Opium gives De Quincey special access to a distinctive dream world. De Quincey sees himself first and foremost as a scholar. An opium-eater who talks of oxen will dream of oxen, he writes. A philosopher, however, will dream of the phantasmagoria of humanity. Nothing that is human is foreign to him, he quotes. Under opium’s influence, the subtly of De Quincey’s thinking and the force of his intellect express their full strength. De Quincey inclinations are in concert with the Romantic idea of life as an organic, ungovernable power, a force that defies form and telos. The pleasures of opium chimed with what De Quincey would have been encountering with Wordsworth, Coleridge, and the poets’ reading of the German idealists. This is what elevated his experience of opium above the experience of “amateurs.”
Opium intensified his aesthetic experience. It also evacuated the power of his will. De Quincey's dream world illuminated as much as it deformed. He is aware alongside the diminishing pleasures, opium delivers an accumulation of pains. De Quincey is addicted, but he does not know he is addicted. The notion does not yet exist. To assert his own agency against the effects of the drug he deploys his assiduous intellect and records. It is true—he does not tell us that he lives an itinerant life in debt, that he is burdened with social and literary aspirations, that he occasionally engages prostitutes, or is unable to attend his most basic needs. He does, however, tell us he lives in torment—a powerlessness that mercilessly divides body and mind:
—I shall not afterwards allude to this part of the case: it is one, however, which the opium-eater will find, in the end, as oppressive and tormenting as any other, from the sense of incapacity and feebleness, from the direct embarrassments incident to the neglect or procrastination of each day’s appropriate duties, and from the remorse which must often exasperate the stings of these evils to a reflective and conscientious mind. The opium-eater loses none of his moral sensibilities, or aspirations: he wishes and longs, as earnestly as ever, to realize what he believes possible, and feels to be exacted by duty; but his intellectual apprehension of what is possible infinitely outruns his power, not of execution only, but even of power to attempt. He lies under the weight of incubus and night-mare: he lies in sight of all that he would fain perform, just as a man forcibly confined to his bed by the mortal languor of a relaxing disease, who is compelled to witness injury or outrage offered to some object of his tenderest love: —he curses the spells which chain him down from motion:—he would lay down his life if he might but get up and walk; but he is powerless as an infant, and he cannot even attempt to rise.

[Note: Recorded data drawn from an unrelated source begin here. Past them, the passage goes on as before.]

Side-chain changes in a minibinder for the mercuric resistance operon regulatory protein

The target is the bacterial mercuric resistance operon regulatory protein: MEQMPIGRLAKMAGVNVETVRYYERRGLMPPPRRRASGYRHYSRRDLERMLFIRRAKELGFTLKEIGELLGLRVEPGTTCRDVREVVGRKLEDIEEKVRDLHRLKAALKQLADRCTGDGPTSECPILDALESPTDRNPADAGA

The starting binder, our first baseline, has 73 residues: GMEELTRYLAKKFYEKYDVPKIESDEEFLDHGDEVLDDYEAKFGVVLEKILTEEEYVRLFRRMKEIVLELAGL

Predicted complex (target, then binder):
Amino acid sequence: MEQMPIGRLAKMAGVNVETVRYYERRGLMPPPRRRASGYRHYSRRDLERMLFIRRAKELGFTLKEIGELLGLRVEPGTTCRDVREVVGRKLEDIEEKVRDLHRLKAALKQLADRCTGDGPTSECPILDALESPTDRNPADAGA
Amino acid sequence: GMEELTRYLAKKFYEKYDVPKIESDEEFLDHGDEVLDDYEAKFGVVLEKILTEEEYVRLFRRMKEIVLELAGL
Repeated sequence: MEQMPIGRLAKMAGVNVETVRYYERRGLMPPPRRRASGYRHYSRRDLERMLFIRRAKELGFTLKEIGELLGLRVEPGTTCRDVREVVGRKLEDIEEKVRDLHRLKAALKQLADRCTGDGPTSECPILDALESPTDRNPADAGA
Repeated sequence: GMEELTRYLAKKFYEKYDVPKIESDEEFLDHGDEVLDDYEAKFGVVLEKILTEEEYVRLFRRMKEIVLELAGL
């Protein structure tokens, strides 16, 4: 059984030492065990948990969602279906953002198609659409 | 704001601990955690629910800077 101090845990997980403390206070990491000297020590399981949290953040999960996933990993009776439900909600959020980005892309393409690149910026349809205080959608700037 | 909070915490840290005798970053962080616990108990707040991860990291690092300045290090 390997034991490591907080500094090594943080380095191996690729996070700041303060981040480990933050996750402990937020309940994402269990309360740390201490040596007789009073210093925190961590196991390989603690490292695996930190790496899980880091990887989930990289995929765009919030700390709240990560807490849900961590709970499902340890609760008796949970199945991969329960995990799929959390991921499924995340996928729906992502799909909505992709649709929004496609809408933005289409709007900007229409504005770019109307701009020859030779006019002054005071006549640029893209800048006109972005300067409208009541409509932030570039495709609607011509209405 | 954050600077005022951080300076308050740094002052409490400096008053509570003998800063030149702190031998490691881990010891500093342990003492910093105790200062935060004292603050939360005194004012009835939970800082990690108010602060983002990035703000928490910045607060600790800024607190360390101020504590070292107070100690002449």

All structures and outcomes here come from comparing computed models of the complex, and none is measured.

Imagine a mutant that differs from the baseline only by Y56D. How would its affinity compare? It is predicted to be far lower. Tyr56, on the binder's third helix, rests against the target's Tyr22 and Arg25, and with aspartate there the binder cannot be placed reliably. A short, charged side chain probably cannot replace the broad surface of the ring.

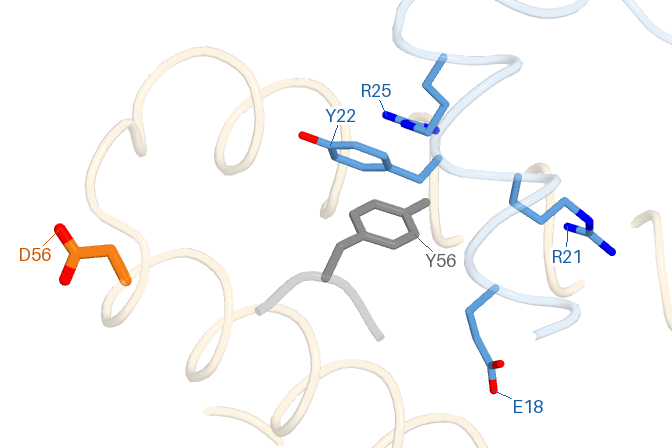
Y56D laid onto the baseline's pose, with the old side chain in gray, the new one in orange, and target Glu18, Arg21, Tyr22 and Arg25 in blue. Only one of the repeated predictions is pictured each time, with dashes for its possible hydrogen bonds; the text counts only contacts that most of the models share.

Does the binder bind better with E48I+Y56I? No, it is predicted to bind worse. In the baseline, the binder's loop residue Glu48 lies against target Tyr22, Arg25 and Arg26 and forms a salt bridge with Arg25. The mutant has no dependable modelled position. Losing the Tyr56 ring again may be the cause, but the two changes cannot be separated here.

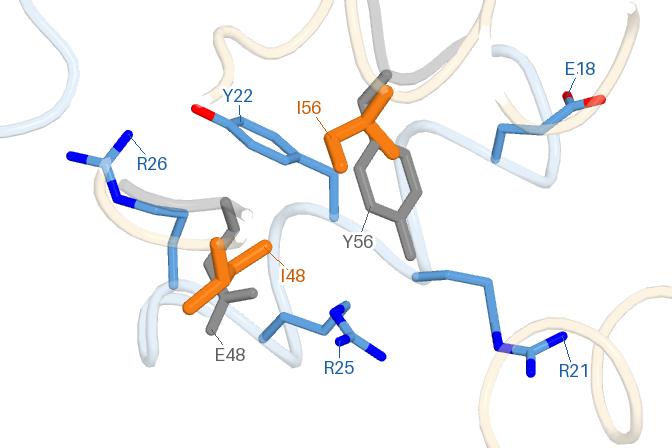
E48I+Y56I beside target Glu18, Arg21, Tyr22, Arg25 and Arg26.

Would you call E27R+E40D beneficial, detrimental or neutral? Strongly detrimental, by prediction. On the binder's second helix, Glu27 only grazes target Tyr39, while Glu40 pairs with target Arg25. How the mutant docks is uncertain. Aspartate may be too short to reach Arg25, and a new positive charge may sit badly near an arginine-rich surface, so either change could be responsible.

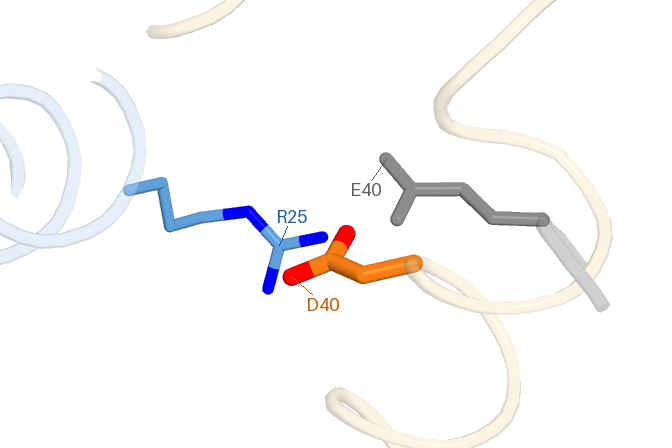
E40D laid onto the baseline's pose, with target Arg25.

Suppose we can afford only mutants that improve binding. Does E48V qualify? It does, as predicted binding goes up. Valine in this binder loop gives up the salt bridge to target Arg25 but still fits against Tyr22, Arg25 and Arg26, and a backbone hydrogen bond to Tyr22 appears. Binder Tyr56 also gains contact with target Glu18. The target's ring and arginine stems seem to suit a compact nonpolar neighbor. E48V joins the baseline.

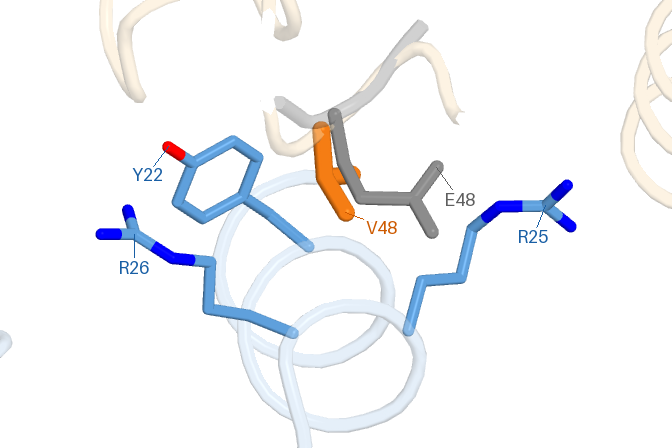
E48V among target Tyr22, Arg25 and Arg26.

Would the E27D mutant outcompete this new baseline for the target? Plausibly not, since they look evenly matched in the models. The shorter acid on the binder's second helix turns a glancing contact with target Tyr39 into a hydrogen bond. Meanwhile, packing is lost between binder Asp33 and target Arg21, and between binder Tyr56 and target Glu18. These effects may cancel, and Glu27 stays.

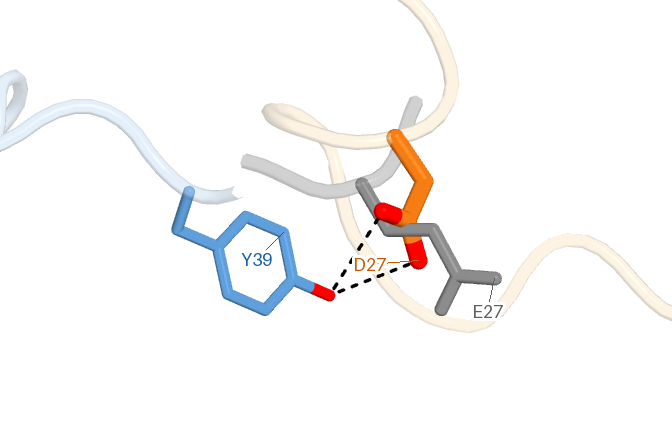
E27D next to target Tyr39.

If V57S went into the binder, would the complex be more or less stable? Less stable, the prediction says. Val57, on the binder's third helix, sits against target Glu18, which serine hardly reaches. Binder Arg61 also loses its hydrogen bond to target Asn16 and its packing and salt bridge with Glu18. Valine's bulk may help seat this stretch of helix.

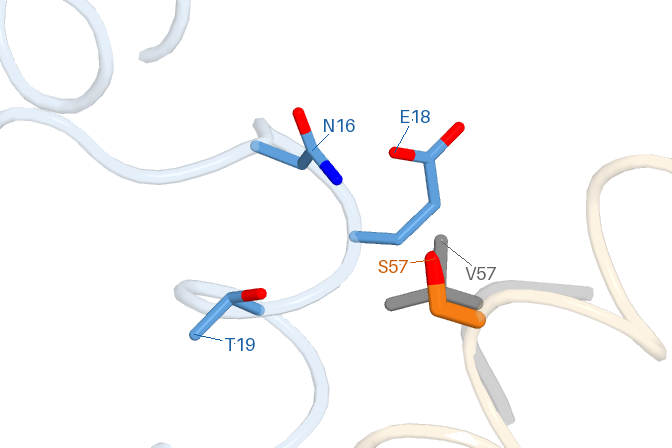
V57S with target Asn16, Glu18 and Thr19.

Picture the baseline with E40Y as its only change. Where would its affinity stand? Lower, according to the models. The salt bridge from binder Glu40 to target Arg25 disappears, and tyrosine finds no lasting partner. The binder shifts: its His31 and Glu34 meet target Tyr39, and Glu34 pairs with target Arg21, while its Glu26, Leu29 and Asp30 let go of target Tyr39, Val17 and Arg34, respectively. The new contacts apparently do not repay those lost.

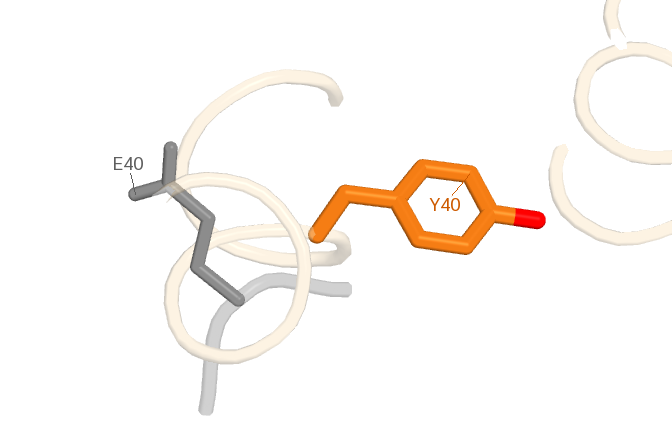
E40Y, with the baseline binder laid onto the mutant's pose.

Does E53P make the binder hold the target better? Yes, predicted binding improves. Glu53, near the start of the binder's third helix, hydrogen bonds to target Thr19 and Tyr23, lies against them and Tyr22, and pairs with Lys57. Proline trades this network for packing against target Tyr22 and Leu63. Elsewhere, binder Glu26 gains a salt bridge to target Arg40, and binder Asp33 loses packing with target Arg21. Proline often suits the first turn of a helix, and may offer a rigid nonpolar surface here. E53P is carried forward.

De Quincey's world closes in on him. His dream world turns nightmarish. Faces, “innumerable faces upturned to the heavens: faces imploring, wrathful, despairing” overtake his dreams. The humanity he sought turns against him. Whatever aloneness De Quincey experiences as an addict, he meets it again and again with language. He may be faceless, but he is not without words. Language has the power to preserve a self, however weak, however blind. The act of writing itself—and the many subsequent attempts he makes in later works to cohere the dreams and life that afflict him—became his best defense, perhaps his only defense, to resist opium’s irrepressible power. Opium governed his body. De Quincey governed his language. Now we understand that opium always had the upper hand. “Opium is the true hero of the tale,” he writes. “The object was to display the marvellous agency of opium, whether for pleasure or for pain: if that is done, the action of the piece has closed.” Perhaps he did too.